Will Vanderwende grew up on his family's 4,000 acre farm. His line of work is premium ice cream.

Will Vanderwende with scoops of coffee and peanut butter fudge crunch at his ice cream shop at 243 Market St., Philadelphia, on June 21, 2022.
Will Vanderwende with scoops of coffee and peanut butter fudge crunch at his ice cream shop at 243 Market St., Philadelphia, on June 21, 2022.Read moreMICHAEL KLEIN / Staff

Will Vanderwende could have been a farmer like his grandparents, his parents, and his two older brothers. They’ve farmed nearly 4,000 acres in southern Delaware for nearly 70 years.

But Vanderwende, 23, said he was never into the green acres, “and I knew that from a young age.”

“I never felt the pressure to be involved because farming is something you have to be passionate about. You don’t just wake up one day and think, ‘I want to be a farmer.’ It’s 24-7. The cows need to be fed every day. You’re working in the elements. It just never was for me.”

His line of work is in his family’s other business: premium ice cream, made on the farm. He is opening a Vanderwende’s ice cream shop on June 29 at 243 Market St. in Old City. It’s the family’s first location outside of Delaware, and this is Vanderwende’s own business.

The shop, done up in cheery white and aqua with a pink “I scream you scream” neon sign, will sell 32 flavors, all made at the farm two hours away. Signature flavors include Annie’s apple pie, cherry vanilla, cappuccino crunch, Billy’s banana, and the wickedly decadent peanut butter fudge crunch. Some flavors are gluten-free.

There will be shakes, a root beer float, and sundaes, plus vegan soft serve. Figure on $6 for one scoop, $8 for two, and $10 for three. There is a $2 upcharge for a store-made waffle cone, which is popular at the other stores.

The family has been in the ice cream biz since 2012 when Vanderwende’s mother, Donna, convinced his father, Jimmy, to open a scoop shop next to their house.

Donna Vanderwende saw opportunity whizzing past their front door. “Our farm is situated on Route 404, which is the busiest beach route from Baltimore and D.C. to Rehoboth, Dewey, Bethany, and the Delaware beaches,” Will Vanderwende said. “My dad was hesitant at first. It’s scary, right? I remember that our initial shop was designed on the outside to look like a house in case it didn’t work out so someone could live there.”

The idea worked out. The parents own two locations. Will’s brother Jesse and his wife, Taylor, own a location in Dewey Beach, while brother Cody and his wife, Morgan, run one on Fenwick Island.
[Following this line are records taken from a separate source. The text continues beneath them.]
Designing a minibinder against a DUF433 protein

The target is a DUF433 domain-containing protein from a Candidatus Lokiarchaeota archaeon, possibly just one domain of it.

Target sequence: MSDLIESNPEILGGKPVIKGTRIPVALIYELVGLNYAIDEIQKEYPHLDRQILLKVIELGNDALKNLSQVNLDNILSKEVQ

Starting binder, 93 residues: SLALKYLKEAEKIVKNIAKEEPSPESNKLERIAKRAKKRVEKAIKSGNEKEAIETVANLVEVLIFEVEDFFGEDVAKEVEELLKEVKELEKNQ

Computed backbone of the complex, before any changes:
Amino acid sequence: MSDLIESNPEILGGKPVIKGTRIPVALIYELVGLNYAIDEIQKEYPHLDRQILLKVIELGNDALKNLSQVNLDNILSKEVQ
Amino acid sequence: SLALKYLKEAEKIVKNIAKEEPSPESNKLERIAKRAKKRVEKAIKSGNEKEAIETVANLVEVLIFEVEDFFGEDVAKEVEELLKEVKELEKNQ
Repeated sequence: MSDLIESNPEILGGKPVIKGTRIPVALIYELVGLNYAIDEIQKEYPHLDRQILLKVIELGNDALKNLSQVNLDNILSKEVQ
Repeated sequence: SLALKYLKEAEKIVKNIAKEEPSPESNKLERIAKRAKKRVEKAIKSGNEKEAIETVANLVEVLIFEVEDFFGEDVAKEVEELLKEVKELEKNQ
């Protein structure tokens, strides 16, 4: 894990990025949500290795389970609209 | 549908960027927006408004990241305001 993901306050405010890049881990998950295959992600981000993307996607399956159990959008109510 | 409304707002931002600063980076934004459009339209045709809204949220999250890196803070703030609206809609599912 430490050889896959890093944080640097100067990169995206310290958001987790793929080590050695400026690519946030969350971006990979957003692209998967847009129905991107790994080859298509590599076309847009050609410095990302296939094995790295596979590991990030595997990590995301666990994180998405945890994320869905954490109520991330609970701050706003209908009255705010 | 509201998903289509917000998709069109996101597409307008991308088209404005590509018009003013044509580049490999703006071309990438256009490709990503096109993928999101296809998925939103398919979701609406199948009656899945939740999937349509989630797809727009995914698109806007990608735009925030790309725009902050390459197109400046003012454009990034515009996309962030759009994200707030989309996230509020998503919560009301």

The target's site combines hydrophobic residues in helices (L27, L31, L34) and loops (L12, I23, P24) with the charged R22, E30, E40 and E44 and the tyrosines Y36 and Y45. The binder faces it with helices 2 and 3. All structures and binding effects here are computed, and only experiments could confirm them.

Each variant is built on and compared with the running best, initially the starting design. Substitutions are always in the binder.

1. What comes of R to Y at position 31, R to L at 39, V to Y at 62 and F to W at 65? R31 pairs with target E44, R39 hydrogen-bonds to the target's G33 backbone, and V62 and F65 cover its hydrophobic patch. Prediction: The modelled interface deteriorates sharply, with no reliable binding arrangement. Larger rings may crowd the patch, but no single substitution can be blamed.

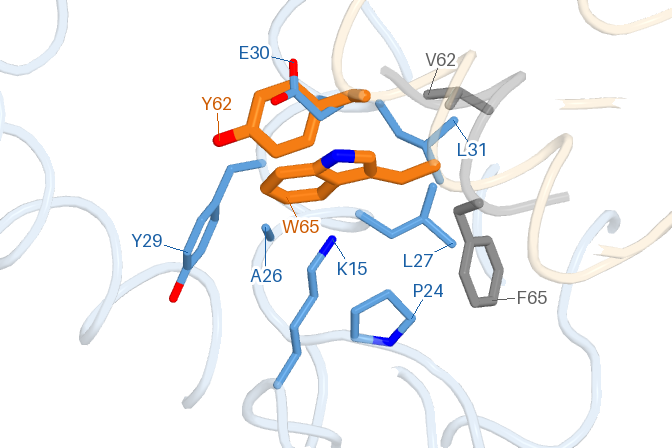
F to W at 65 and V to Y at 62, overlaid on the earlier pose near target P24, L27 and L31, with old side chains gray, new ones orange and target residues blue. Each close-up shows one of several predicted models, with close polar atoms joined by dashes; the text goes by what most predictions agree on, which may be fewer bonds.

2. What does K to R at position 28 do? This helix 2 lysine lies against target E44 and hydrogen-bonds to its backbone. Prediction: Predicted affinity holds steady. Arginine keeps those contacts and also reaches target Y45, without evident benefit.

Meanwhile, the Vanderwendes work the farm, near the Maryland line. It has 225 registered Holsteins, milked twice a day. They also raise field crops such as corn, wheat, barley, watermelon, and soybeans.
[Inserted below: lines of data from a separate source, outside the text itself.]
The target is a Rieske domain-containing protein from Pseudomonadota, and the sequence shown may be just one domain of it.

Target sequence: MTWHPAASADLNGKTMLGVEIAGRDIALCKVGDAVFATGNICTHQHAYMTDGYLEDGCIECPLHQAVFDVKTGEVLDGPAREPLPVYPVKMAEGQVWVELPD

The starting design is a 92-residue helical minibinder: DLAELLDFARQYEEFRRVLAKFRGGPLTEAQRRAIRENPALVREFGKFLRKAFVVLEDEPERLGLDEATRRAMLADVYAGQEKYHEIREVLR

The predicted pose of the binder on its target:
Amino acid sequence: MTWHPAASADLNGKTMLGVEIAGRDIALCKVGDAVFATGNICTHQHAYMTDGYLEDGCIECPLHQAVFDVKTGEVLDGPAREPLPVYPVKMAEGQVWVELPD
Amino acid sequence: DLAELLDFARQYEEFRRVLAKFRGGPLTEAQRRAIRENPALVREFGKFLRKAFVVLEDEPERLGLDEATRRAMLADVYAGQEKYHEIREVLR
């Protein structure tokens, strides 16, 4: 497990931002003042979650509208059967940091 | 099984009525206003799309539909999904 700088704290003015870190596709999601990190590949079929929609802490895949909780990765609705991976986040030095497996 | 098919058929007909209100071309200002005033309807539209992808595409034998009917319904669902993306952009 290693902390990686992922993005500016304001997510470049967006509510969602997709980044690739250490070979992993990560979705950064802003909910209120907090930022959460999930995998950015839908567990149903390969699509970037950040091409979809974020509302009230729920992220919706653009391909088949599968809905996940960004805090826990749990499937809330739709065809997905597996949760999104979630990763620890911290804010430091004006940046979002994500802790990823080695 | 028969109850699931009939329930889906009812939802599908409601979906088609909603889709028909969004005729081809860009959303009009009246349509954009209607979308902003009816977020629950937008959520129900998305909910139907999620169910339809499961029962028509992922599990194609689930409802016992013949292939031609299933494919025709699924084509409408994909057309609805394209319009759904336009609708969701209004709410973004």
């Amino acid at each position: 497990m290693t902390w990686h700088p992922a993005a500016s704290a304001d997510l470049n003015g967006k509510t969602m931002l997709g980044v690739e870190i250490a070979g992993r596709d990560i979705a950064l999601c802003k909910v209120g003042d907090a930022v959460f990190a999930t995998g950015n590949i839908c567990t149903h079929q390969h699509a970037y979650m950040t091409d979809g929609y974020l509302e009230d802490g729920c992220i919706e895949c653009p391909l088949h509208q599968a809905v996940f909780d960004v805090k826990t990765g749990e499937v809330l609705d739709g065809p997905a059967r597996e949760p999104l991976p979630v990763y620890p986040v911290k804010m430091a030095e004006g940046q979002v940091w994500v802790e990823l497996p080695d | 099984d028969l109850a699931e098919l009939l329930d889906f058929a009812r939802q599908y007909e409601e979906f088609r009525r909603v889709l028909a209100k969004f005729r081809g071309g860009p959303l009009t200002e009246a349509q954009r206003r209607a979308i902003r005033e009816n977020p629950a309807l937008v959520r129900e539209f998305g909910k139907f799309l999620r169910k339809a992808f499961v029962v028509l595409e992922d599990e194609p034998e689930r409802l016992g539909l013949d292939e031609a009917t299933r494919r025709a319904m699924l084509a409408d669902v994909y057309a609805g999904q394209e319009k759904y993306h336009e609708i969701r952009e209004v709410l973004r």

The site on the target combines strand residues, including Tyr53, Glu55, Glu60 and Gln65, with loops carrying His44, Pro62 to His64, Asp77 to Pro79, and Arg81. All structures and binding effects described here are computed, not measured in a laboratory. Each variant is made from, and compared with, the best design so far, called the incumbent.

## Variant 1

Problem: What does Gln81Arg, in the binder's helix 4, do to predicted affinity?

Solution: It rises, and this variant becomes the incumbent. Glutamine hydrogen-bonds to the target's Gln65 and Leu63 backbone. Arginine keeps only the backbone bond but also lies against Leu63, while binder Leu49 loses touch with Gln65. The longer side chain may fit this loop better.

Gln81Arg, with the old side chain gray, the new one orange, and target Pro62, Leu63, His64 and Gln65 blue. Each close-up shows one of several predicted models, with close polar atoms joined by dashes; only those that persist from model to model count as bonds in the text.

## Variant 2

The idea of an ice cream shop on a working farm tickles Vanderwende, who went to the University of Delaware to study food and agribusiness marketing and management. “I mean, I grew up with this, but [people] come from D.C. or Baltimore and they’ve never seen a cow in their life. It’s an experience for them. And my dad, in particular, loves it. He thinks it’s so fascinating that he gets to give someone that experience, if that makes sense.”

After growing up in a small town (Bridgeville) and his college days (Newark), “I found myself [in Philadelphia] a lot. It’s semi-close [two hours], so there’s a lot to do here, and I’m very independent. I didn’t want to be home after college. I don’t think I would adjust well to going back to living with rules and things like that.”

He looked all over town until he found the storefront near Third and Market Streets, a former Snap Kitchen store (and a block and a half from Franklin Fountain), “and I knew this was the spot. I felt it. And I wouldn’t take that back for anything, honestly. I think Old City has a neighborhood feel, and I felt the support of the community and that means a lot.”